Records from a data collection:
===============

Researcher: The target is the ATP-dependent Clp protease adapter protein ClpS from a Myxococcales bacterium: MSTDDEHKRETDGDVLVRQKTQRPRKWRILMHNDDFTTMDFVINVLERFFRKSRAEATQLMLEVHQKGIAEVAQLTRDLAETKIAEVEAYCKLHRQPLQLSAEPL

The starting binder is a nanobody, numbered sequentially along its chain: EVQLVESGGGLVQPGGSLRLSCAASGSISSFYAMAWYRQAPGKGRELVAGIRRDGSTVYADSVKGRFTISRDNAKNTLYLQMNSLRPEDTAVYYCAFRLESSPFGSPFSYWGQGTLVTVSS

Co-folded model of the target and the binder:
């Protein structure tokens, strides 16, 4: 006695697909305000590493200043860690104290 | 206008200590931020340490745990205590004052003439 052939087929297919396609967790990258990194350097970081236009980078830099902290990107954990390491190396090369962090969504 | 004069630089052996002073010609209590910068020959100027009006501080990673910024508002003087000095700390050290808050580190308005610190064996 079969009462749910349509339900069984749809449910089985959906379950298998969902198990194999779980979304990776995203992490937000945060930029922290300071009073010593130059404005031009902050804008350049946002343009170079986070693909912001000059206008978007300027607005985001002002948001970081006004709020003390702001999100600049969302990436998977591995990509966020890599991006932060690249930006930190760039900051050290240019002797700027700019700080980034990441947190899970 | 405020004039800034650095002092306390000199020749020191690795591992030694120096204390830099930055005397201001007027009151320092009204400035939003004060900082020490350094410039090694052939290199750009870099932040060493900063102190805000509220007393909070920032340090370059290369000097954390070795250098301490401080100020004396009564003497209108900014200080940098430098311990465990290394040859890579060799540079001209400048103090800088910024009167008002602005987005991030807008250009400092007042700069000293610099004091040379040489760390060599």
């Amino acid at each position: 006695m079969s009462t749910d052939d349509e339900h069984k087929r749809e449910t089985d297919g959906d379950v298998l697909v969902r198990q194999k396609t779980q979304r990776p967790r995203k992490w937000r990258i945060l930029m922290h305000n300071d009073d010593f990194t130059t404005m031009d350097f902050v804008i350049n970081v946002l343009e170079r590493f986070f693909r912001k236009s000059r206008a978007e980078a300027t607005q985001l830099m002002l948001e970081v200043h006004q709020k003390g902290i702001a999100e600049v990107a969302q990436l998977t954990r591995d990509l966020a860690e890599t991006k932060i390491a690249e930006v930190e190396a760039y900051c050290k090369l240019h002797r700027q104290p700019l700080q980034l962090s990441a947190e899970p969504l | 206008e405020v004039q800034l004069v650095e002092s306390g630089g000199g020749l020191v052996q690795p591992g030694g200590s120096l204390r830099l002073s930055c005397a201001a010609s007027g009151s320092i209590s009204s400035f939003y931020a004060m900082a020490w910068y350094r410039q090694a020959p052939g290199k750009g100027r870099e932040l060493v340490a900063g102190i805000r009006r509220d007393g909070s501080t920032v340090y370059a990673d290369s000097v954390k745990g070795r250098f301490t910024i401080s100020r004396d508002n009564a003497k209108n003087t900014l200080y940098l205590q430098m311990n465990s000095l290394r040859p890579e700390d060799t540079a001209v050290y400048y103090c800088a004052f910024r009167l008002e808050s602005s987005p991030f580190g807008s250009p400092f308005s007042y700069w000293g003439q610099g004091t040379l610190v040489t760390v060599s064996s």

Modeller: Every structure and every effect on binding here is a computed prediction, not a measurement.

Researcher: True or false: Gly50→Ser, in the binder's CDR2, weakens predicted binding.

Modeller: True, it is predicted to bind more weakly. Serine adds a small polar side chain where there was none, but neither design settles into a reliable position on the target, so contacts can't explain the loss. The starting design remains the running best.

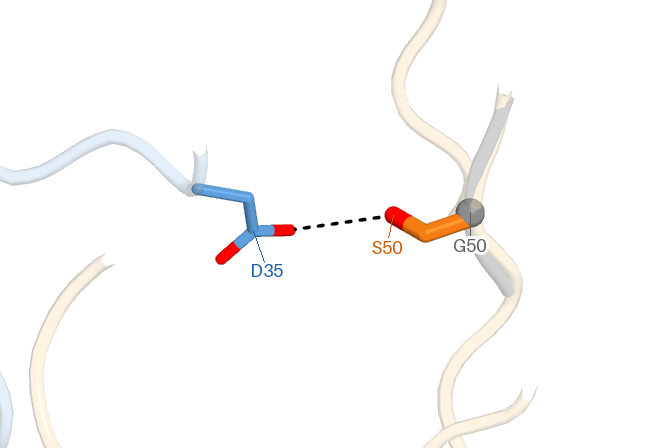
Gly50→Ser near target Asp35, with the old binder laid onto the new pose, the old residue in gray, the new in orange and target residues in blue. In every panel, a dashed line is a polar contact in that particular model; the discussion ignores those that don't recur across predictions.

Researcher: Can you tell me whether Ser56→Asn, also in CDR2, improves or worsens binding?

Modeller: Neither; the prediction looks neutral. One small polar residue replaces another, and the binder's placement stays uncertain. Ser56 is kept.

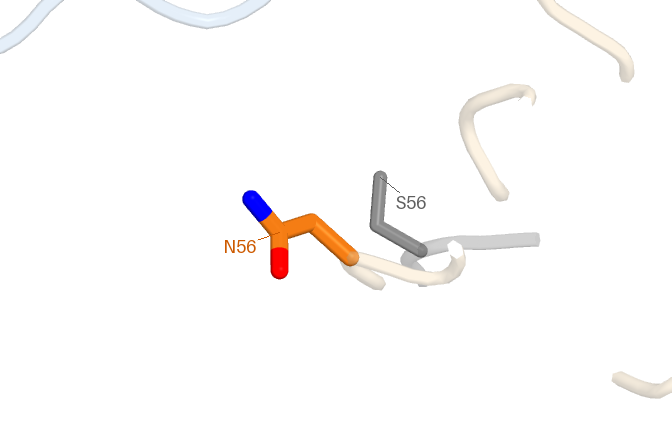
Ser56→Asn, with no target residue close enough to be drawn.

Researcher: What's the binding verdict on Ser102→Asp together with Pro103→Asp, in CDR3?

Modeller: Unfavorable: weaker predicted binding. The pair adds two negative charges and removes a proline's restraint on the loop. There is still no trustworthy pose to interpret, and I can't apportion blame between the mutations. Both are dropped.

===============

INSTRUCTIONS TO FOLLOW:
Every line of the data above is to be repeated exactly; the images are to be left out.

SOLUTION TO THIS EXERCISE:
Researcher: The target is the ATP-dependent Clp protease adapter protein ClpS from a Myxococcales bacterium: MSTDDEHKRETDGDVLVRQKTQRPRKWRILMHNDDFTTMDFVINVLERFFRKSRAEATQLMLEVHQKGIAEVAQLTRDLAETKIAEVEAYCKLHRQPLQLSAEPL

The starting binder is a nanobody, numbered sequentially along its chain: EVQLVESGGGLVQPGGSLRLSCAASGSISSFYAMAWYRQAPGKGRELVAGIRRDGSTVYADSVKGRFTISRDNAKNTLYLQMNSLRPEDTAVYYCAFRLESSPFGSPFSYWGQGTLVTVSS

Co-folded model of the target and the binder:
């Protein structure tokens, strides 16, 4: 006695697909305000590493200043860690104290 | 206008200590931020340490745990205590004052003439 052939087929297919396609967790990258990194350097970081236009980078830099902290990107954990390491190396090369962090969504 | 004069630089052996002073010609209590910068020959100027009006501080990673910024508002003087000095700390050290808050580190308005610190064996 079969009462749910349509339900069984749809449910089985959906379950298998969902198990194999779980979304990776995203992490937000945060930029922290300071009073010593130059404005031009902050804008350049946002343009170079986070693909912001000059206008978007300027607005985001002002948001970081006004709020003390702001999100600049969302990436998977591995990509966020890599991006932060690249930006930190760039900051050290240019002797700027700019700080980034990441947190899970 | 405020004039800034650095002092306390000199020749020191690795591992030694120096204390830099930055005397201001007027009151320092009204400035939003004060900082020490350094410039090694052939290199750009870099932040060493900063102190805000509220007393909070920032340090370059290369000097954390070795250098301490401080100020004396009564003497209108900014200080940098430098311990465990290394040859890579060799540079001209400048103090800088910024009167008002602005987005991030807008250009400092007042700069000293610099004091040379040489760390060599």
């Amino acid at each position: 006695m079969s009462t749910d052939d349509e339900h069984k087929r749809e449910t089985d297919g959906d379950v298998l697909v969902r198990q194999k396609t779980q979304r990776p967790r995203k992490w937000r990258i945060l930029m922290h305000n300071d009073d010593f990194t130059t404005m031009d350097f902050v804008i350049n970081v946002l343009e170079r590493f986070f693909r912001k236009s000059r206008a978007e980078a300027t607005q985001l830099m002002l948001e970081v200043h006004q709020k003390g902290i702001a999100e600049v990107a969302q990436l998977t954990r591995d990509l966020a860690e890599t991006k932060i390491a690249e930006v930190e190396a760039y900051c050290k090369l240019h002797r700027q104290p700019l700080q980034l962090s990441a947190e899970p969504l | 206008e405020v004039q800034l004069v650095e002092s306390g630089g000199g020749l020191v052996q690795p591992g030694g200590s120096l204390r830099l002073s930055c005397a201001a010609s007027g009151s320092i209590s009204s400035f939003y931020a004060m900082a020490w910068y350094r410039q090694a020959p052939g290199k750009g100027r870099e932040l060493v340490a900063g102190i805000r009006r509220d007393g909070s501080t920032v340090y370059a990673d290369s000097v954390k745990g070795r250098f301490t910024i401080s100020r004396d508002n009564a003497k209108n003087t900014l200080y940098l205590q430098m311990n465990s000095l290394r040859p890579e700390d060799t540079a001209v050290y400048y103090c800088a004052f910024r009167l008002e808050s602005s987005p991030f580190g807008s250009p400092f308005s007042y700069w000293g003439q610099g004091t040379l610190v040489t760390v060599s064996s």

Modeller: Every structure and every effect on binding here is a computed prediction, not a measurement.

Researcher: True or false: Gly50→Ser, in the binder's CDR2, weakens predicted binding.

Modeller: True, it is predicted to bind more weakly. Serine adds a small polar side chain where there was none, but neither design settles into a reliable position on the target, so contacts can't explain the loss. The starting design remains the running best.

Gly50→Ser near target Asp35, with the old binder laid onto the new pose, the old residue in gray, the new in orange and target residues in blue. In every panel, a dashed line is a polar contact in that particular model; the discussion ignores those that don't recur across predictions.

Researcher: Can you tell me whether Ser56→Asn, also in CDR2, improves or worsens binding?

Modeller: Neither; the prediction looks neutral. One small polar residue replaces another, and the binder's placement stays uncertain. Ser56 is kept.

Ser56→Asn, with no target residue close enough to be drawn.

Researcher: What's the binding verdict on Ser102→Asp together with Pro103→Asp, in CDR3?

Modeller: Unfavorable: weaker predicted binding. The pair adds two negative charges and removes a proline's restraint on the loop. There is still no trustworthy pose to interpret, and I can't apportion blame between the mutations. Both are dropped.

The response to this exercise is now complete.